Scan the entries below. Return every line that includes "Biochemist".

GIVEN RECORDS section start

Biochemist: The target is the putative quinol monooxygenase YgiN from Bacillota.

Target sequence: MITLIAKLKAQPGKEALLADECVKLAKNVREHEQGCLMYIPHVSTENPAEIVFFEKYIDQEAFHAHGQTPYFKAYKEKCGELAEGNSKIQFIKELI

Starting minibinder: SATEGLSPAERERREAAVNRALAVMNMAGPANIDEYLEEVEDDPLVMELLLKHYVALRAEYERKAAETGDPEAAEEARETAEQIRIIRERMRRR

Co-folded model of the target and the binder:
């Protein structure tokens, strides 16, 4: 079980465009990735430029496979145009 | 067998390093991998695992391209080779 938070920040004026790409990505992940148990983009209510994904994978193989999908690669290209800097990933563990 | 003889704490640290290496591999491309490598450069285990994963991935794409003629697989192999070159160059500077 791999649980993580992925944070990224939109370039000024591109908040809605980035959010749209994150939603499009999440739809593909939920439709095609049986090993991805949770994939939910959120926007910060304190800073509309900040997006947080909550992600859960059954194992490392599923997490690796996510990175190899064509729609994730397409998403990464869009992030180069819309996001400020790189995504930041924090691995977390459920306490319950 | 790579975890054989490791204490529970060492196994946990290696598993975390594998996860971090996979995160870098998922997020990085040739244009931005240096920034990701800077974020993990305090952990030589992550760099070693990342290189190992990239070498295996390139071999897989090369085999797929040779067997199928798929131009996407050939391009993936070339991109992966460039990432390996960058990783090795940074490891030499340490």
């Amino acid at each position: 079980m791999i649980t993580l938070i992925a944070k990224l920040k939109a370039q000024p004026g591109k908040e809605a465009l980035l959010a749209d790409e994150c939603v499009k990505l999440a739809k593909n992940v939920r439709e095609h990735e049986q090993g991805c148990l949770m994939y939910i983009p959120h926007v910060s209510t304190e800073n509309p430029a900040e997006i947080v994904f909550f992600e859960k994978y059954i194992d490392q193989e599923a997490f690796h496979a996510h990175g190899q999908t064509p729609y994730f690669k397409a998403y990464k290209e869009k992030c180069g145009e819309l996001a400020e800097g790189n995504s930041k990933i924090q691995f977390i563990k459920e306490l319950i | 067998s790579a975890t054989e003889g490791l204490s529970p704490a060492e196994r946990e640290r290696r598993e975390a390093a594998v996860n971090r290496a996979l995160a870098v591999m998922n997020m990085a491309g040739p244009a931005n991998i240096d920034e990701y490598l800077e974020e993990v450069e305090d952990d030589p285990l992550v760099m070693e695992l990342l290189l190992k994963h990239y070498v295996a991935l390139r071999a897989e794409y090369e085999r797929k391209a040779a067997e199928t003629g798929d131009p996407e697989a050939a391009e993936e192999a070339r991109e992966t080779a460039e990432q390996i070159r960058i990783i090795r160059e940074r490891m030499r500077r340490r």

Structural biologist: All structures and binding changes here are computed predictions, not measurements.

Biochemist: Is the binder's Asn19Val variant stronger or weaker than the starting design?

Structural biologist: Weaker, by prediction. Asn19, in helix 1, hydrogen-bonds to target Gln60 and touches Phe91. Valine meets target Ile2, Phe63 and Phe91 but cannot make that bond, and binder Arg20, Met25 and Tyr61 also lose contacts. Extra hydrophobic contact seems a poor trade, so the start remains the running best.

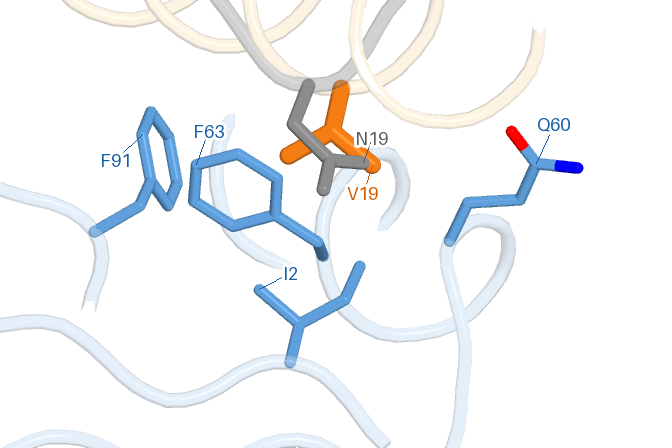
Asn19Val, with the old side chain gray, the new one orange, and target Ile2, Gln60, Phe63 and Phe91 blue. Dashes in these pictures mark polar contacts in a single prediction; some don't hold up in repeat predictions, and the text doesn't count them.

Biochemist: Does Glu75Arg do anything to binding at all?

GIVEN RECORDS section end
GIVEN RECORDS section start

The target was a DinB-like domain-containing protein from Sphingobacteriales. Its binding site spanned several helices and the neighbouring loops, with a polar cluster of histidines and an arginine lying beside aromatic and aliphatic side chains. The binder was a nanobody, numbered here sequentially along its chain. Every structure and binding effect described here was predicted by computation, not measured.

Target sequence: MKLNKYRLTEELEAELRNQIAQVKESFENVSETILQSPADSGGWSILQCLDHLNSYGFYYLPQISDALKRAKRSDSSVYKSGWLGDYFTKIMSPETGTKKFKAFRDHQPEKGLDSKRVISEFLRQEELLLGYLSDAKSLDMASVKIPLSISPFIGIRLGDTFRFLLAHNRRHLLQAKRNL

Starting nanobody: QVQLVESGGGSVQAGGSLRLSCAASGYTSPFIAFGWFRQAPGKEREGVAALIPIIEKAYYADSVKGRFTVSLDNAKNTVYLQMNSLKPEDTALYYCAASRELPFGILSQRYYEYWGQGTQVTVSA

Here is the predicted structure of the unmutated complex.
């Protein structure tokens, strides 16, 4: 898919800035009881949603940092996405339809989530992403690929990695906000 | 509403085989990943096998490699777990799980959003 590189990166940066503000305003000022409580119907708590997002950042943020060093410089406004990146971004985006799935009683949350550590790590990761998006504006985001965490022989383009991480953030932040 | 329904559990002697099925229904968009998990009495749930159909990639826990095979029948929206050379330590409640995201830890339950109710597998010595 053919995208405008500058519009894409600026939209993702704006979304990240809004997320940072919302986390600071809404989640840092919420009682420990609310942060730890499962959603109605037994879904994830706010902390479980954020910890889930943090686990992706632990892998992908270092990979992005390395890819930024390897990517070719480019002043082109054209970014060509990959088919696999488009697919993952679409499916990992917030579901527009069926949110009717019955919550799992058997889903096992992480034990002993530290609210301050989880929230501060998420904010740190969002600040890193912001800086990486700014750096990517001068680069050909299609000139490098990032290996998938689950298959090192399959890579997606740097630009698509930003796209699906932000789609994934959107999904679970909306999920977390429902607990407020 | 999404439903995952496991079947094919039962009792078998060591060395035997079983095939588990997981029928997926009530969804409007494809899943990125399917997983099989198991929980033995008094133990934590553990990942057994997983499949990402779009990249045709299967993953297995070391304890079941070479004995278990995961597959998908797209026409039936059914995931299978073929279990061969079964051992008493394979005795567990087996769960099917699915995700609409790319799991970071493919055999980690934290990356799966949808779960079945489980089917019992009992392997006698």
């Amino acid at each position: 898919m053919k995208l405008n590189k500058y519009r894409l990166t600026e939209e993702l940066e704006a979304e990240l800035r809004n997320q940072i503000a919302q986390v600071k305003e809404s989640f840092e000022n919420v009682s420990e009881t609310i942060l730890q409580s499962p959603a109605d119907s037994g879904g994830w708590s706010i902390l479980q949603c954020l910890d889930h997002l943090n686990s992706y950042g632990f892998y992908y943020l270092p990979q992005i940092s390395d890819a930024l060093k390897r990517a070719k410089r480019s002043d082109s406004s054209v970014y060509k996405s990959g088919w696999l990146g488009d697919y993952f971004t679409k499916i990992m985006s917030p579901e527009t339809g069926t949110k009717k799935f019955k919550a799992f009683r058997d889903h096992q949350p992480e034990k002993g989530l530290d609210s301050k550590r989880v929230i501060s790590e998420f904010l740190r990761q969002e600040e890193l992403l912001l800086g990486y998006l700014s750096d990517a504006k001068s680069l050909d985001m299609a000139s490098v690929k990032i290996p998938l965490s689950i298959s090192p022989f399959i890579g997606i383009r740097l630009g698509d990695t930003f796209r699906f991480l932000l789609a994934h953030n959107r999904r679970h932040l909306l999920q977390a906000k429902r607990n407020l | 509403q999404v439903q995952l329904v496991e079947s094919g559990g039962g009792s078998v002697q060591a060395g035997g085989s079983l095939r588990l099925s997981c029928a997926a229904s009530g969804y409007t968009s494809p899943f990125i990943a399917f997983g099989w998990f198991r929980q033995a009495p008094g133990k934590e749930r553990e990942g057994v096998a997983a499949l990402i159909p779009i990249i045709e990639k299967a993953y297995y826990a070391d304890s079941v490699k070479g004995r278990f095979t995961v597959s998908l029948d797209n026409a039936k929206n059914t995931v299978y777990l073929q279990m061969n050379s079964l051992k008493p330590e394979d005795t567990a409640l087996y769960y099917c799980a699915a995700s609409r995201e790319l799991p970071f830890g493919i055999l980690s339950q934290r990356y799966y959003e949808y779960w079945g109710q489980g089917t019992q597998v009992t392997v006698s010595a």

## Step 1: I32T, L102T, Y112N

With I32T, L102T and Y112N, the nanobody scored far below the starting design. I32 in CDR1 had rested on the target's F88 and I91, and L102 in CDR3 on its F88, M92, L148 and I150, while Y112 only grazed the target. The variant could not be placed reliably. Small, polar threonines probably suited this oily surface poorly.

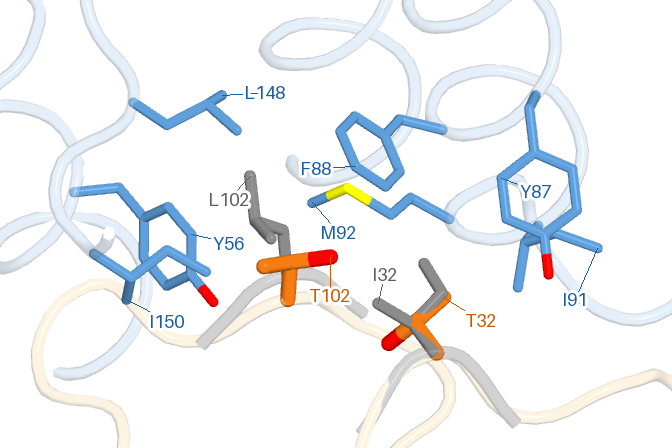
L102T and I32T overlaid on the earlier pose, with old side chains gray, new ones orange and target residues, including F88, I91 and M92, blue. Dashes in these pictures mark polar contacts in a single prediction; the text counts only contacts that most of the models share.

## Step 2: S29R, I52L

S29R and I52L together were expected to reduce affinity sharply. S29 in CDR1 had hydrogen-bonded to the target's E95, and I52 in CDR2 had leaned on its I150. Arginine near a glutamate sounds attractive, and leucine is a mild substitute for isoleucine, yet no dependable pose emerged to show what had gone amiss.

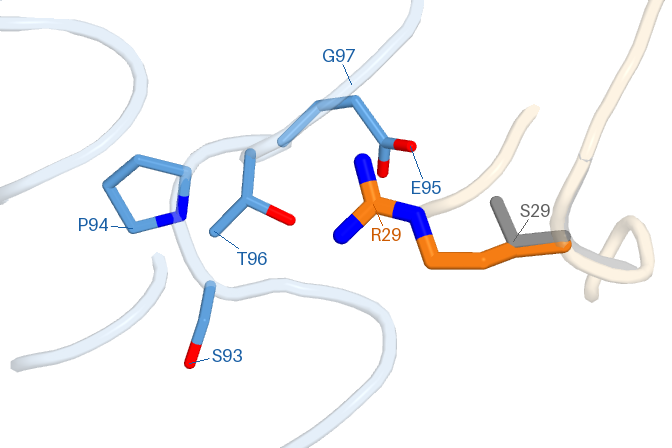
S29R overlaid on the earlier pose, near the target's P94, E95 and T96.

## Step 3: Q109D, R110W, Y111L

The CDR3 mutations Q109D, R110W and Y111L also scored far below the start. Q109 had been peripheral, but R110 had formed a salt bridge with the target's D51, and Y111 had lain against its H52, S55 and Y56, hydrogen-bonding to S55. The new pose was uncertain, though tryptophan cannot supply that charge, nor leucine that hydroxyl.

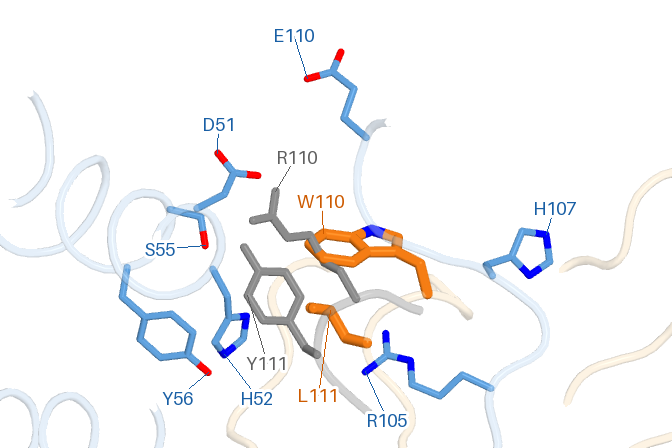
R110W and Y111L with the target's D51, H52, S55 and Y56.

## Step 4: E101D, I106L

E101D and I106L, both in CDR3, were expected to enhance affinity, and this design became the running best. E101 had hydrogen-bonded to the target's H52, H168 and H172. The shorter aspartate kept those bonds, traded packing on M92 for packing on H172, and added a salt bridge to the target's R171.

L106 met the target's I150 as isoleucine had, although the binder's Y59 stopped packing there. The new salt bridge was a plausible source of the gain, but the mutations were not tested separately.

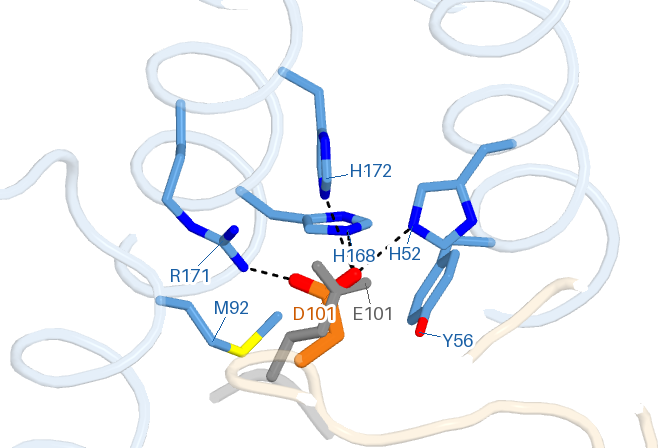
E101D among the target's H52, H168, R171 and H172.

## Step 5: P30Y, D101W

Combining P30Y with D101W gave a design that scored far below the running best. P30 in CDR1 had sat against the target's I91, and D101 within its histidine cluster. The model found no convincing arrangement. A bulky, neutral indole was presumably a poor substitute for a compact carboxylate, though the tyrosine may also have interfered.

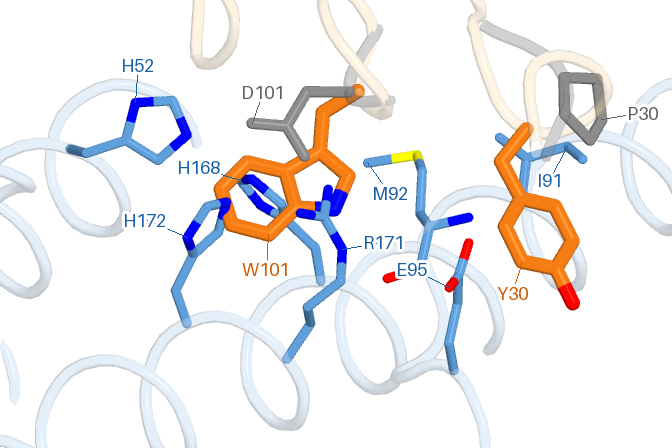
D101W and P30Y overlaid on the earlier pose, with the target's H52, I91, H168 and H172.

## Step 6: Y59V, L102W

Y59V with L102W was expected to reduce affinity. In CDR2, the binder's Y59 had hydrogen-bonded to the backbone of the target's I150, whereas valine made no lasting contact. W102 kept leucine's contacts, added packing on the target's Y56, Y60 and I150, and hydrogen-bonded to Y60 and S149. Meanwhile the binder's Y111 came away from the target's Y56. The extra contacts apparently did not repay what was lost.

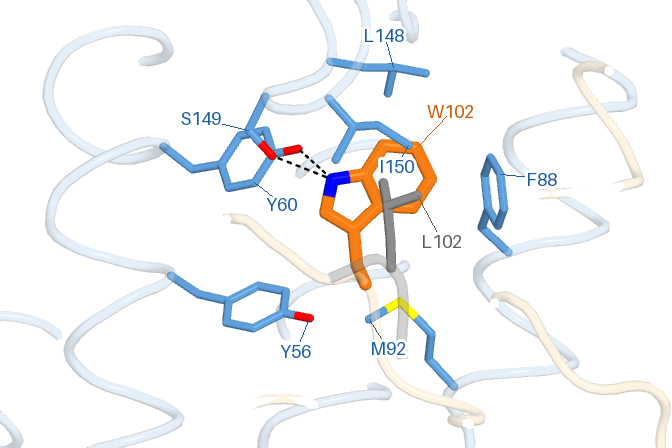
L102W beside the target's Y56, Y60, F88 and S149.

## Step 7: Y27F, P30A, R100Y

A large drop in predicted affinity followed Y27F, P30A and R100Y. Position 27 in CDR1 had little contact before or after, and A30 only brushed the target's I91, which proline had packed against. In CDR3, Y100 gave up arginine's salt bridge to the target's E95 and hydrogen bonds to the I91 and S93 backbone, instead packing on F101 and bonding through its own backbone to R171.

GIVEN RECORDS section end

§ **RESPONSE BELOW**:
Biochemist: The target is the putative quinol monooxygenase YgiN from Bacillota.
Biochemist: Is the binder's Asn19Val variant stronger or weaker than the starting design?
Biochemist: Does Glu75Arg do anything to binding at all?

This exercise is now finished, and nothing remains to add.